Publié par Cléanthe le

Je poursuis ma découverte émerveillée de Robert Walser. Et tandis que je continue la lecture des Enfants Tanner, à petit pas, presqu’en flânant, comme il convient pour goûter aux charmes discrets de cet immense poète du quotidien, je me suis lancé aussi dans un recueil de ses textes courts, qui a suffi pour le coup à réjouir mon week-end. Tout Robert Walser en une page! C’est simple, pur, ça ne tient presque à rien. Et pourtant le moment est là, unique, l’impression tellement discrète qu’on oublierait l’art de la recréation poétique, magistrale. Difficile de parler de tels textes. Je crois en tout cas que Robert Walser est en train de rentrer pour moi dans cette liste très précieuse d’auteurs à emporter sur l’île déserte, à côté de Proust, Woolf et Sôseki à qui sa prose me fait souvent penser pour des raisons diverses…

C’était un jour quelconque. Je ne peux pas dire l’heure avec précision. Je me trouvais sur une sorte de terrasse taillée dans la roche et, appuyé sur la simple balustrade, je regardais dans la douce profondeur. Il commença alors à pleuvoir à flots, d’une pluie tendre et caressante. Le lac changeait ses couleurs, le ciel était dans un émoi merveilleux et doux. Je m’abritai sous le toit d’un petit pavillon qui se trouve sur le rocher. Toute la végétation fut bientot détrempée. En bas, dans la rue, quelques personnes s’étaient réfugiées sous le feuillage dense des marronniers comme sous d’amples parapluies. Cela avait l’air si étrange que je ne pouvais me rappeler avoir jamais vu quelque chose de pareil. Pas une seule goutte de pluie ne pénétrait la masse compacte des feuilles. Le lac était en partie bleu et en partie
gris obscur. Et dans l’air, cette chère et si agréable rumeur d’orage. Et cette douceur partout. J’aurais pu rester là des heures et me délecter de la vision du monde.
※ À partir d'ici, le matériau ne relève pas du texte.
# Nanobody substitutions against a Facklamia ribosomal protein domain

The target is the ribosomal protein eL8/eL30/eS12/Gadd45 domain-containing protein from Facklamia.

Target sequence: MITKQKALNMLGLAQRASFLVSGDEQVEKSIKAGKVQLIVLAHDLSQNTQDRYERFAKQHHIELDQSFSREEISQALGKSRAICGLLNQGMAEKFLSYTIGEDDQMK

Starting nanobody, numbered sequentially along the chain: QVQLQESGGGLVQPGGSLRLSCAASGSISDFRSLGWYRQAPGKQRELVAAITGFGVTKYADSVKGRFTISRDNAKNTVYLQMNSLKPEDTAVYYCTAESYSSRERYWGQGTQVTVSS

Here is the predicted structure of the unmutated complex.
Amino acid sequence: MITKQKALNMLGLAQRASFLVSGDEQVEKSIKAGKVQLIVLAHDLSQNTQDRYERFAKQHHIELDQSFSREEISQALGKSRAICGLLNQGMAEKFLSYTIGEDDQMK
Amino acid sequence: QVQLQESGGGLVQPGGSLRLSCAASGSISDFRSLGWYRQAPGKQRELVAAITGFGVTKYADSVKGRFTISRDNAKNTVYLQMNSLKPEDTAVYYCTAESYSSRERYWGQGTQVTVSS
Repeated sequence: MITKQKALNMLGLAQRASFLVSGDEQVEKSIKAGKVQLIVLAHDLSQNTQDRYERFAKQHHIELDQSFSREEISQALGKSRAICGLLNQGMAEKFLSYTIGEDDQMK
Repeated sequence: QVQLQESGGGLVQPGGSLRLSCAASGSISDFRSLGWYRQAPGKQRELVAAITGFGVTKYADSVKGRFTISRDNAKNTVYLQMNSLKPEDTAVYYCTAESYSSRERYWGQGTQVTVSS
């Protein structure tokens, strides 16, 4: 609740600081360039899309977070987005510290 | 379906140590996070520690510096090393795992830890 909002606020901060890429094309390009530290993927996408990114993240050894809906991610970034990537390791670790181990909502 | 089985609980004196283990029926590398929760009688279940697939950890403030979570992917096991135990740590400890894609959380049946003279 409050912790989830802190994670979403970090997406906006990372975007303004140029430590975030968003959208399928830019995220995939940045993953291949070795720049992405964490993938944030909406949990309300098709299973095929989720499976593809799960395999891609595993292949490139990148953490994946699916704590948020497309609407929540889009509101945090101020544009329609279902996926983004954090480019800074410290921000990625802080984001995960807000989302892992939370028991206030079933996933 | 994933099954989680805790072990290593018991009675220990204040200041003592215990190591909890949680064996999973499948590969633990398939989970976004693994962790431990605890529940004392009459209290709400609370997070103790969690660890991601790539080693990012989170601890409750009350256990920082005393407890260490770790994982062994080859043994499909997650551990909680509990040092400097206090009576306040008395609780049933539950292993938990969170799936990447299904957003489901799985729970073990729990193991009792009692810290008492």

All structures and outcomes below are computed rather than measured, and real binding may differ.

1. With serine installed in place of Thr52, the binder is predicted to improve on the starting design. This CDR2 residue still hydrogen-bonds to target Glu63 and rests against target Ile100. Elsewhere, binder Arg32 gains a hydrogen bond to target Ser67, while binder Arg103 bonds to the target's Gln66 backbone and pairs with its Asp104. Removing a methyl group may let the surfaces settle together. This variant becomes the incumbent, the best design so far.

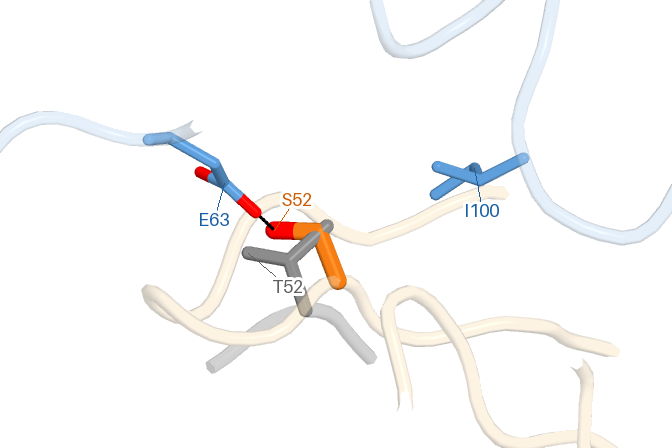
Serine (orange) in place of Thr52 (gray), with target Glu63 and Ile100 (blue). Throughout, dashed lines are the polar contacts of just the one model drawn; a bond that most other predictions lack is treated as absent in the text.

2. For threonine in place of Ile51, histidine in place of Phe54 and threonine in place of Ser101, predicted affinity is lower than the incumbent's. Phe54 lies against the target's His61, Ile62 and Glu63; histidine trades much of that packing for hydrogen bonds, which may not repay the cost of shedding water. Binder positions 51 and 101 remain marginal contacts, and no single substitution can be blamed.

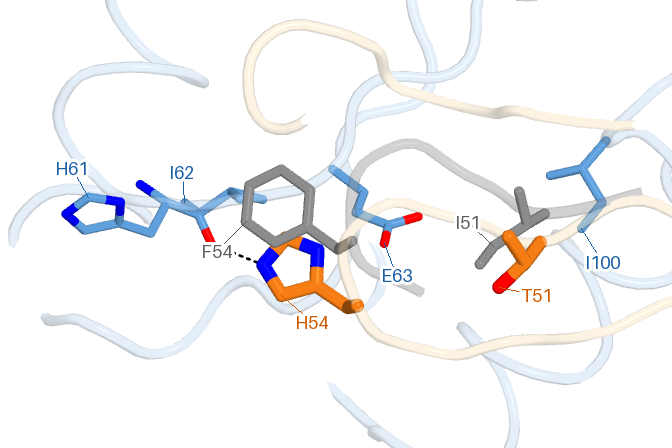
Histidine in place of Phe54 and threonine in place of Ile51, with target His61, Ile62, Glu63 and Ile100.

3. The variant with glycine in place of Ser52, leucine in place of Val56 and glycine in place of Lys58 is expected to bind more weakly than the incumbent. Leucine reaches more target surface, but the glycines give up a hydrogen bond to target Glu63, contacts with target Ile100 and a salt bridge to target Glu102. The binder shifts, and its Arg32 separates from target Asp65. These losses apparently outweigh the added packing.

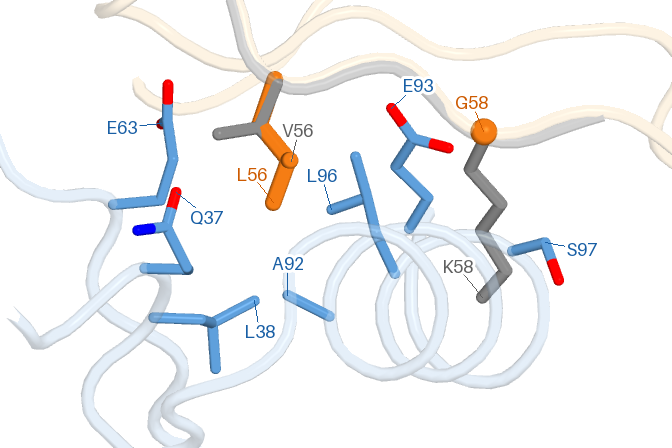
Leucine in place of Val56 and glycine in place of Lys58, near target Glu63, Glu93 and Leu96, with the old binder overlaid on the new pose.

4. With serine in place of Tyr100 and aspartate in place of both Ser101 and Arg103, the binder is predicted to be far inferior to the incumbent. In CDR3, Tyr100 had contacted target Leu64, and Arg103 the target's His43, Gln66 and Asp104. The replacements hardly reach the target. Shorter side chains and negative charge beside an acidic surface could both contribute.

Finalement, je m’en allai quand même.

Robert Walser, « Sur la terrasse », in Retour dans la neige, traduction Golnaz Houchidar, Zoé, 1999

Extrait publié dans le cadre des Feuilles allemandes.


5 commentaires

nathalie · 12 novembre 2019 à 13 h 08 min

Message compris : j’ajoute cet auteur à la liste des « kilfolire », liste qui est heureusement inépuisable ! Les extraits que tu cites sont très beaux.

    Cléanthe · 12 novembre 2019 à 22 h 00 min

    Tout Robert Walser est de ce niveau! C’est ce qui en rend la lecture si délicate, si fragile. Je crois que c’est un auteur qui doit se lire lentement.

Flo · 12 novembre 2019 à 16 h 27 min

Walser est sur mes tablettes depuis longtemps sans trop de motivation mais à force de lire tes billets, je l’ai inscrit à mes lectures pour l’an prochain.

    Cléanthe · 12 novembre 2019 à 22 h 01 min

    Je suis content que ces extraits te motivent finalement. Tu verras, c’est un auteur qui mérite vraiment qu’on s’y attarde.

Eva · 22 novembre 2019 à 10 h 31 min

C’est aussi une belle traduction ! Je note Retour dans la neige, merci pour ce partage.